Adexchanger reports that Walmart’s revenue from selling advertising grew 30% to $2.7B in 2022, and shows no signs of slowing down. Last week I mentioned how ad-supported streaming looks like it will be the future of advertising. Well, retailer advertising is likely to be the OTHER future of advertising.
Effective targeting of ads is best done with user purchase data. If you know what someone has purchased in the past you will be much better at predicting what they will purchase in the future. Far better than knowing about their interests or hobbies. Facebook’s lookalike audiences were terrible when based on interests, but became uncanny when they layered in purchase data.
The second thing media companies selling advertising need is eyeballs.

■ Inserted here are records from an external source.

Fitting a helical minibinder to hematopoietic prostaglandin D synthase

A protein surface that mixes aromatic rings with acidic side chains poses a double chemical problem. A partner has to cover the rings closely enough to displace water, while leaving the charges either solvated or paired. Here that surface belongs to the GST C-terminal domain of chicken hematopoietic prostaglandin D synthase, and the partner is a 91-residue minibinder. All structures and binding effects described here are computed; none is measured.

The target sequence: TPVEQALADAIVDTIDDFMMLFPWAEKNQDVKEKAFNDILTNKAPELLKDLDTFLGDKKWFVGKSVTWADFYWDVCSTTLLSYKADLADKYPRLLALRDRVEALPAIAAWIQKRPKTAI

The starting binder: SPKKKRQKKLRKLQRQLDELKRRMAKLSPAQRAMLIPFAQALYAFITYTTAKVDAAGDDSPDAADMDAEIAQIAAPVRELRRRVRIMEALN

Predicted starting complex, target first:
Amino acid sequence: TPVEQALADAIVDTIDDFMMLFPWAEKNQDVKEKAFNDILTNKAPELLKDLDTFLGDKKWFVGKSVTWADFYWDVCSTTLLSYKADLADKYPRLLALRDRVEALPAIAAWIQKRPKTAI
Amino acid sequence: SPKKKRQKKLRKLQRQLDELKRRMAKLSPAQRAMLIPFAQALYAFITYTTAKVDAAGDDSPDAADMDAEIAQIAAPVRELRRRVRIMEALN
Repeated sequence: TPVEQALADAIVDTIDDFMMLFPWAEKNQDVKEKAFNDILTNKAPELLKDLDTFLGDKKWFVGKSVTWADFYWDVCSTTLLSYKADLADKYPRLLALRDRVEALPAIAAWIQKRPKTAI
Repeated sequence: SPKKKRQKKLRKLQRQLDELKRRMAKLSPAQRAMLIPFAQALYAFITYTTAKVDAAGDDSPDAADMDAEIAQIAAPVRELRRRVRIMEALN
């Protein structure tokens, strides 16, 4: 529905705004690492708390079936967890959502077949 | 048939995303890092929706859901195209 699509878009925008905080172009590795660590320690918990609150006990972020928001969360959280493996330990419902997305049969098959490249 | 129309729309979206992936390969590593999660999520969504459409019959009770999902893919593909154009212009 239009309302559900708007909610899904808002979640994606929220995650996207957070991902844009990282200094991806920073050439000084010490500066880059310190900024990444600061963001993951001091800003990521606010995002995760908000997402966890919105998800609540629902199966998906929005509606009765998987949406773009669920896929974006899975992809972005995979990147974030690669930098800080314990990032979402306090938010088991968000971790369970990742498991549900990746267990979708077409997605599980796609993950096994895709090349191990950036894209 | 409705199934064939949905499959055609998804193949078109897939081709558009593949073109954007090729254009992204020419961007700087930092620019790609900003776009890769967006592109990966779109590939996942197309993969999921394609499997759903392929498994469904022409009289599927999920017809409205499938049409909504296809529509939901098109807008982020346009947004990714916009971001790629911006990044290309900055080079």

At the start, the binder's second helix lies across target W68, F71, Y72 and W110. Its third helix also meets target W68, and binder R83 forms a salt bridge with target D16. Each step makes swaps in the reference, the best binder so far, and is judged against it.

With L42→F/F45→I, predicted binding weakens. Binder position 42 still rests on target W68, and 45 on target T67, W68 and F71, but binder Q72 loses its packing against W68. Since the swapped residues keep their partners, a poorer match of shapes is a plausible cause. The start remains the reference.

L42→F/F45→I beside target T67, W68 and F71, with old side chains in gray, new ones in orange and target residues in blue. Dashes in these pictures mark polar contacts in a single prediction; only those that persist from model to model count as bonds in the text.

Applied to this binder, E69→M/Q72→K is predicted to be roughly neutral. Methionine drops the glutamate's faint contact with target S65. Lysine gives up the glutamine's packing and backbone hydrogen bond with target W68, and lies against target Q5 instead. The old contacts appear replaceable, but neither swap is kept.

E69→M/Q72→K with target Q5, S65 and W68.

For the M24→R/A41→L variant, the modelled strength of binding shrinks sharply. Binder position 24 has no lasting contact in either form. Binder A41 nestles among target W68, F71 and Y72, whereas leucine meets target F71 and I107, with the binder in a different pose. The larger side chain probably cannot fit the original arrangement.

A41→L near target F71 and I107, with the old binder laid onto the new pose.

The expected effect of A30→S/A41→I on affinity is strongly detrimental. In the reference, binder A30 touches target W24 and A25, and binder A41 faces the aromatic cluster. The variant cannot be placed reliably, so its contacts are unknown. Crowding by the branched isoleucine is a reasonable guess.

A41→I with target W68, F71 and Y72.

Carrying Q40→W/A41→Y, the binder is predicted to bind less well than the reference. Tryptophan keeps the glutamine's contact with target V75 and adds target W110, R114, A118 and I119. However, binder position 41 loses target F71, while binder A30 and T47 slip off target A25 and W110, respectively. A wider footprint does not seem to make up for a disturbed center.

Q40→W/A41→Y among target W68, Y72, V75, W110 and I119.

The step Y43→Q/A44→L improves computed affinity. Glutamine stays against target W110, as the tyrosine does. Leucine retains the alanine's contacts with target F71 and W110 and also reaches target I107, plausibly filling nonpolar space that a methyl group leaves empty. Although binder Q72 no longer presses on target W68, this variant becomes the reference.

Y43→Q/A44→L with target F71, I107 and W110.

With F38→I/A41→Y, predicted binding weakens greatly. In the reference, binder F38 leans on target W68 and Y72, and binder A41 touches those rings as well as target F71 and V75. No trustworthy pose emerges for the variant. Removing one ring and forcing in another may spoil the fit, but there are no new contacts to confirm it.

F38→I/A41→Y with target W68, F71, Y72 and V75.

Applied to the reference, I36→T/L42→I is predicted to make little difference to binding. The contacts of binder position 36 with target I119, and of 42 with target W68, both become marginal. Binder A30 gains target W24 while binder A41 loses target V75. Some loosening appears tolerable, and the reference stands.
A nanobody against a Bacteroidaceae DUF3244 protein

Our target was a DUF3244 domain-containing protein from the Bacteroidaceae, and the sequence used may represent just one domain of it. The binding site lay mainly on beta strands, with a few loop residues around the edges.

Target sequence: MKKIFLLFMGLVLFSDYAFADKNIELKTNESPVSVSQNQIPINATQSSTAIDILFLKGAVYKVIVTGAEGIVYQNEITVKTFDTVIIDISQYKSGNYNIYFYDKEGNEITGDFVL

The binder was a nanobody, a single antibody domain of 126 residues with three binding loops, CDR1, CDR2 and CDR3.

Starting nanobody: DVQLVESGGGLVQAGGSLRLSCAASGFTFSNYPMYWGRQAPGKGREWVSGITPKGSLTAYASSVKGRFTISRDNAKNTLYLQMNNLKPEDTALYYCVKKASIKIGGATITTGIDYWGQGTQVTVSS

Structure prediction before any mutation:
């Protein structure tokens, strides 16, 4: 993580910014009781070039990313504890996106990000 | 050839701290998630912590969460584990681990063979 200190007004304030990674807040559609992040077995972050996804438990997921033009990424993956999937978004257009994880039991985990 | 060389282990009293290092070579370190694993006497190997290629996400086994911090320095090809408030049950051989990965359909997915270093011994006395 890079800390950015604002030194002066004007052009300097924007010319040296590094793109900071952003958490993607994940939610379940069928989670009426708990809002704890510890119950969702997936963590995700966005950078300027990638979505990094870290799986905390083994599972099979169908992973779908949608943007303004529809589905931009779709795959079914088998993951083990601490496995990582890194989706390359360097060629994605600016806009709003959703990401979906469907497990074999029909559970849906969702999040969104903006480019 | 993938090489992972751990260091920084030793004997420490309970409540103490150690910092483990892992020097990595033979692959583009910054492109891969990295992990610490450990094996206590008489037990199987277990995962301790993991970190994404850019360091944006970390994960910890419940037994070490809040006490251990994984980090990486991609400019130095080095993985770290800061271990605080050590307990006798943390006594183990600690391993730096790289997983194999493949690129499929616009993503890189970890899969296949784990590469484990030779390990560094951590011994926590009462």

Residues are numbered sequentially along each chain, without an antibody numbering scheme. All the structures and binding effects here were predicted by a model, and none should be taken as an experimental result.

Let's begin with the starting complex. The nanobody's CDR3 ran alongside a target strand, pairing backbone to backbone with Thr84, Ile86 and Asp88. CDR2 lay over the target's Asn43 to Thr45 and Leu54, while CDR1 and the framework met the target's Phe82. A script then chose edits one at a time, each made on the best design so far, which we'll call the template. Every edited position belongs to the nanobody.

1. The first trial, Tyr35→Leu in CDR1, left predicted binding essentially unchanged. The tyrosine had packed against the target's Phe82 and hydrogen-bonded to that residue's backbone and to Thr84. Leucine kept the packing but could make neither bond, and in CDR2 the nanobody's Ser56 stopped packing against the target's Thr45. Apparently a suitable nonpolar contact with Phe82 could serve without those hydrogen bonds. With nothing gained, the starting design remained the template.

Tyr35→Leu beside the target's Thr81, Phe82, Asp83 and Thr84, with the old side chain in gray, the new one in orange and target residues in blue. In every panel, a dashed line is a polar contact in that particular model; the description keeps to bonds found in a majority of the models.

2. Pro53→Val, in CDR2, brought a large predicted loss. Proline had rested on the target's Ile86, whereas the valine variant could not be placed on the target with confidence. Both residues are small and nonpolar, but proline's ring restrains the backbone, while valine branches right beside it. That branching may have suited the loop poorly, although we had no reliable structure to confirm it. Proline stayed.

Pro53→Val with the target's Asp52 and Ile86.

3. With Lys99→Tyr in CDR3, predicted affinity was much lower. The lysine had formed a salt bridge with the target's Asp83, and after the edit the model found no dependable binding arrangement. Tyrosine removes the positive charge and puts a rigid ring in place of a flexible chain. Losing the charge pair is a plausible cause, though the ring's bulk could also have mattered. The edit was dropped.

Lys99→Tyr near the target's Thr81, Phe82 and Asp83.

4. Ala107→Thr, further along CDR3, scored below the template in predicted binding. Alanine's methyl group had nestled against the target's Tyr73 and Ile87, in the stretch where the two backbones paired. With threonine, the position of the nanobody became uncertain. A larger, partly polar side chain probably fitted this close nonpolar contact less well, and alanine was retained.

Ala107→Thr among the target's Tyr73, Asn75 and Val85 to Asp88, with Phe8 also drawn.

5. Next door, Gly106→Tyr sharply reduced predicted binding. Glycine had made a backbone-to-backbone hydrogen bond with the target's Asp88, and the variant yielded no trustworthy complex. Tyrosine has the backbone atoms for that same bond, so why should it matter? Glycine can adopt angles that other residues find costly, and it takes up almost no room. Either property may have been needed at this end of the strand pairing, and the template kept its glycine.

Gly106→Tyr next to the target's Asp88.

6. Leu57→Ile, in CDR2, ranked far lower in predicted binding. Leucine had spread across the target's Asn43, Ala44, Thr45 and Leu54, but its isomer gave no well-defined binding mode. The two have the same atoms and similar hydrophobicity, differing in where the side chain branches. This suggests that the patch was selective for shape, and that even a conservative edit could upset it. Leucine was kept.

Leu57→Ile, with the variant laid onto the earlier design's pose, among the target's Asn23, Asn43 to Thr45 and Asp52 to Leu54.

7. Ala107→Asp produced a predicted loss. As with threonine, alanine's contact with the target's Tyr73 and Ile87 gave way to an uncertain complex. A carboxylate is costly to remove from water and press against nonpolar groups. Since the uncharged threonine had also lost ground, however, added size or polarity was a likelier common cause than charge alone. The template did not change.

Retailers have both of these things.
Amazon is now the third largest digital advertiser. Large retailers, who tend to have very small margins, have realized that they have been leaving money on the table by not doing this. Meanwhile manufacturers who sell through the retailers are ready to spend if they can show that an additional dollar in advertising leads to more than an additional dollar in gross profit.
In the 1990s we had this type of spend as well. We called it “retail business development”. Mostly those dollars were wasted, and mostly just a tool for getting retailers to do the things CPG firms really cared about (like proper shelving). But just as digital killed newspaper classifieds, and replaced it with something far more effective, “customer development funds” are going to fully disappear and be replaced with programatic retailer search ads.
Keep it simple,
Edward
I thought you were going to dive into the effectiveness of this spend to drive online ROI. Amazon has amazing scale, ad units drive ROI but lately the intense war of competition has made it harder. Not sure I know of many brands that are finding online ROI at Walmart or the other retailers once you leave Amazon. Specifically speaking to online only ROI not blended across the in-store sales.